Il richiamo di Mazzini, a onor del vero, non è passato inosservato tra il pubblico presente, e tra i vari commenti non sottaciuti qualcuno ha obiettato: aggregazione sì, ma a cosa serve senza programmazione?
Che spesso si pecchi da parte della GDO nel non programmare adeguatamente i rapporti di fornitura è innegabile, ma anche la migliore delle programmazioni a nulla servirebbe se la produzione continuasse a sentirsi libera di non rispettare gli accordi di prelazione nel conferimento verso le organizzazione a cui fanno capo.

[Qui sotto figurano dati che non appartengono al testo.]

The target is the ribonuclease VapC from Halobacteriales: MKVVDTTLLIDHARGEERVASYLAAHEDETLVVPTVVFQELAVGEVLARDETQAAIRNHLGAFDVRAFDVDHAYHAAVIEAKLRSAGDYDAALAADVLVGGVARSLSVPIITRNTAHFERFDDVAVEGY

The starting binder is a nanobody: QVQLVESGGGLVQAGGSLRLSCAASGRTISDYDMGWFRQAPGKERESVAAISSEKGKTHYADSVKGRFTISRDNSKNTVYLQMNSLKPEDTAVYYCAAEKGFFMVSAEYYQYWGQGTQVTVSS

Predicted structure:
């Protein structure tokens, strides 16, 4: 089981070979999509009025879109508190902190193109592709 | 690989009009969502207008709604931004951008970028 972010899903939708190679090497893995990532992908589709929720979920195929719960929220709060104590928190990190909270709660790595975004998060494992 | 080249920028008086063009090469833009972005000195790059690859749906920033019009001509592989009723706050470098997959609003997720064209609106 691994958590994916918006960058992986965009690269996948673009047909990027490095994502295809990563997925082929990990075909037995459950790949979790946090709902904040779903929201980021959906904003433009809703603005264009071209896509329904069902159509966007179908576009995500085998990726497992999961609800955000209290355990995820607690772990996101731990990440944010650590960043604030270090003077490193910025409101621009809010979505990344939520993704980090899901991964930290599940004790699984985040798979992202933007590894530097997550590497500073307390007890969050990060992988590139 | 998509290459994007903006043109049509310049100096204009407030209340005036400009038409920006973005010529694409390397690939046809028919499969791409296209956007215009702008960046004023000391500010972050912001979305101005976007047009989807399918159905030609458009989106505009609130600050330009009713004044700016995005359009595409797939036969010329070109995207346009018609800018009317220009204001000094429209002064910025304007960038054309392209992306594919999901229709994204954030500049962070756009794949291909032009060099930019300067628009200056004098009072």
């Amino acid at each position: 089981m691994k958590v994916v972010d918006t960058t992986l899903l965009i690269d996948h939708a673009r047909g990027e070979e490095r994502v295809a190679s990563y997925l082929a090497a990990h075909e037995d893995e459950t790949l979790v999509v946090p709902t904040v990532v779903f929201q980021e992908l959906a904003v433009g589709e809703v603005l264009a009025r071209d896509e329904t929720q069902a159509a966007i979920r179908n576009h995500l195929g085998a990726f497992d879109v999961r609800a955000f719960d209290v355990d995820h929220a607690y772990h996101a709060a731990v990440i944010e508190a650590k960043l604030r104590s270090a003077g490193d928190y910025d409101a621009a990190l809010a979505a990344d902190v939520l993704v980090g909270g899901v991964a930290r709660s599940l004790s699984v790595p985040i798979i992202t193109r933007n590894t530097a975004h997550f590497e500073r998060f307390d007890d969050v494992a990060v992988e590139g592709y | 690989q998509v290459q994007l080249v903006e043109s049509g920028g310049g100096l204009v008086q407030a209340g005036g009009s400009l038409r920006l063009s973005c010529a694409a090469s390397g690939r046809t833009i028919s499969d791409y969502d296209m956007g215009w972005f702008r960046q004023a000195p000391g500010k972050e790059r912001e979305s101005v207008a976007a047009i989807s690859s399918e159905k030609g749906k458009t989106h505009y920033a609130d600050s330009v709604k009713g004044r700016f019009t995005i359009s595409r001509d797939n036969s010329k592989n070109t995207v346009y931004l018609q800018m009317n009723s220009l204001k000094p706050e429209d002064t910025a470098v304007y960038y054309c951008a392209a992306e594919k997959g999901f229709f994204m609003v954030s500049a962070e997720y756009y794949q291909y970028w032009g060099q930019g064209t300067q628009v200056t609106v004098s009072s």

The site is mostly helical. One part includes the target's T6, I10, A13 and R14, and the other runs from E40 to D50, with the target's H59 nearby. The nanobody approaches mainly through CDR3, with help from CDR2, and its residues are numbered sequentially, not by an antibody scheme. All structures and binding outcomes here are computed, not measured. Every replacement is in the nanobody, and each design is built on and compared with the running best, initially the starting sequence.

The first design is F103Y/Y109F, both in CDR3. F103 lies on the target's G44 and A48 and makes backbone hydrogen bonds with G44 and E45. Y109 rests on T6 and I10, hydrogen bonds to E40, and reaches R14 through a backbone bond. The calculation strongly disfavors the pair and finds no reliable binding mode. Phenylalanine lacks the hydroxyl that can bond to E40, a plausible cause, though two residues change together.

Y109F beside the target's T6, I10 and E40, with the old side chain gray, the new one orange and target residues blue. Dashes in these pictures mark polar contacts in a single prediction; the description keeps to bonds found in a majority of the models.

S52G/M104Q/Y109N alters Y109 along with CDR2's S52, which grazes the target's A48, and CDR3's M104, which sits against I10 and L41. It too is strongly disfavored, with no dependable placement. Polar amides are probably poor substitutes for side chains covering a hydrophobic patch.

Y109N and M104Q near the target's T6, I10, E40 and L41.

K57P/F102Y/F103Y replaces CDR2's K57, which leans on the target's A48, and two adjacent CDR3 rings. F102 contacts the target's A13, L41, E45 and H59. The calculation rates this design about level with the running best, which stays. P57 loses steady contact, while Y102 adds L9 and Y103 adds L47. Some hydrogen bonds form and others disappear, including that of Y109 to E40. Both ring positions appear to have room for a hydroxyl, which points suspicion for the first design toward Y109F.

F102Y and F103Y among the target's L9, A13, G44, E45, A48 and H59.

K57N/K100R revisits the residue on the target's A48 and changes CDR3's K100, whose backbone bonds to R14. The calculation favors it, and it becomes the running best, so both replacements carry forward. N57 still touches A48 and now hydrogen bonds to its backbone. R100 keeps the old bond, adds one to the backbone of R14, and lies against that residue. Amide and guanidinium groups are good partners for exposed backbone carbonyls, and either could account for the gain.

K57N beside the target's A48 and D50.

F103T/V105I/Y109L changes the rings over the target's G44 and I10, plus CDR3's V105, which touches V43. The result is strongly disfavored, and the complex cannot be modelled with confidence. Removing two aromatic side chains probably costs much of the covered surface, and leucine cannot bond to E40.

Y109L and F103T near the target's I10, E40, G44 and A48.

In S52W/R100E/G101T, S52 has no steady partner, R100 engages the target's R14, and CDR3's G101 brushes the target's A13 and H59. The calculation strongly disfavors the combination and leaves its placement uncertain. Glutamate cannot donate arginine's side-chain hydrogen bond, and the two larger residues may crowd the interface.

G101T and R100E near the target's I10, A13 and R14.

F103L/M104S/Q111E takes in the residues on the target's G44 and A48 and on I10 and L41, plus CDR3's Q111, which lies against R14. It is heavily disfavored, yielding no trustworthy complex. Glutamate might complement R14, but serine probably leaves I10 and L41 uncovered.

Il secondo aspetto su cui voglio soffermarmi è la necessità o meno di fare MDD nel segmento mele. Il dubbio deriva dal fatto che nella ricerca presentata da Garipoli risulta preponderante la valenza del brand tra i fattori ispiranti l'acquisto.
Se abbiamo una presenza di aziende/cooperative melicole che negli anni hanno costruito un brand riconosciuto e riconoscibile, che gestiscono con continuità e impegno azioni di marketing tese a sostenere e rafforzare tale leadership, che mettono a disposizione attività e materiali di vario tipo per comunicare tutti i temi possibili che arricchiscono la loro offerta, dalla sostenibilità all'aspetto salutistico passando per il gusto e la territorialità, ha senso offuscare tutto ciò per sovrapporre sul prodotto il marchio del distributore?
E se anche avesse senso, non sarebbe più concepibile limitare l'intervento alle linee convenience piuttosto che allargarlo anche alle mainstream?
Sinceramente non ho una risposta personale definitiva al dubbio di cui sopra, ma so per certo che nel segmento mele c'è stata nell'ultimo quinquennio un'evoluzione del marketing che mi ha piacevolmente sorpreso e affascinato. Pensare che si possa offuscare questa eccellenza con sovrapposizioni di brand non mi convince appieno.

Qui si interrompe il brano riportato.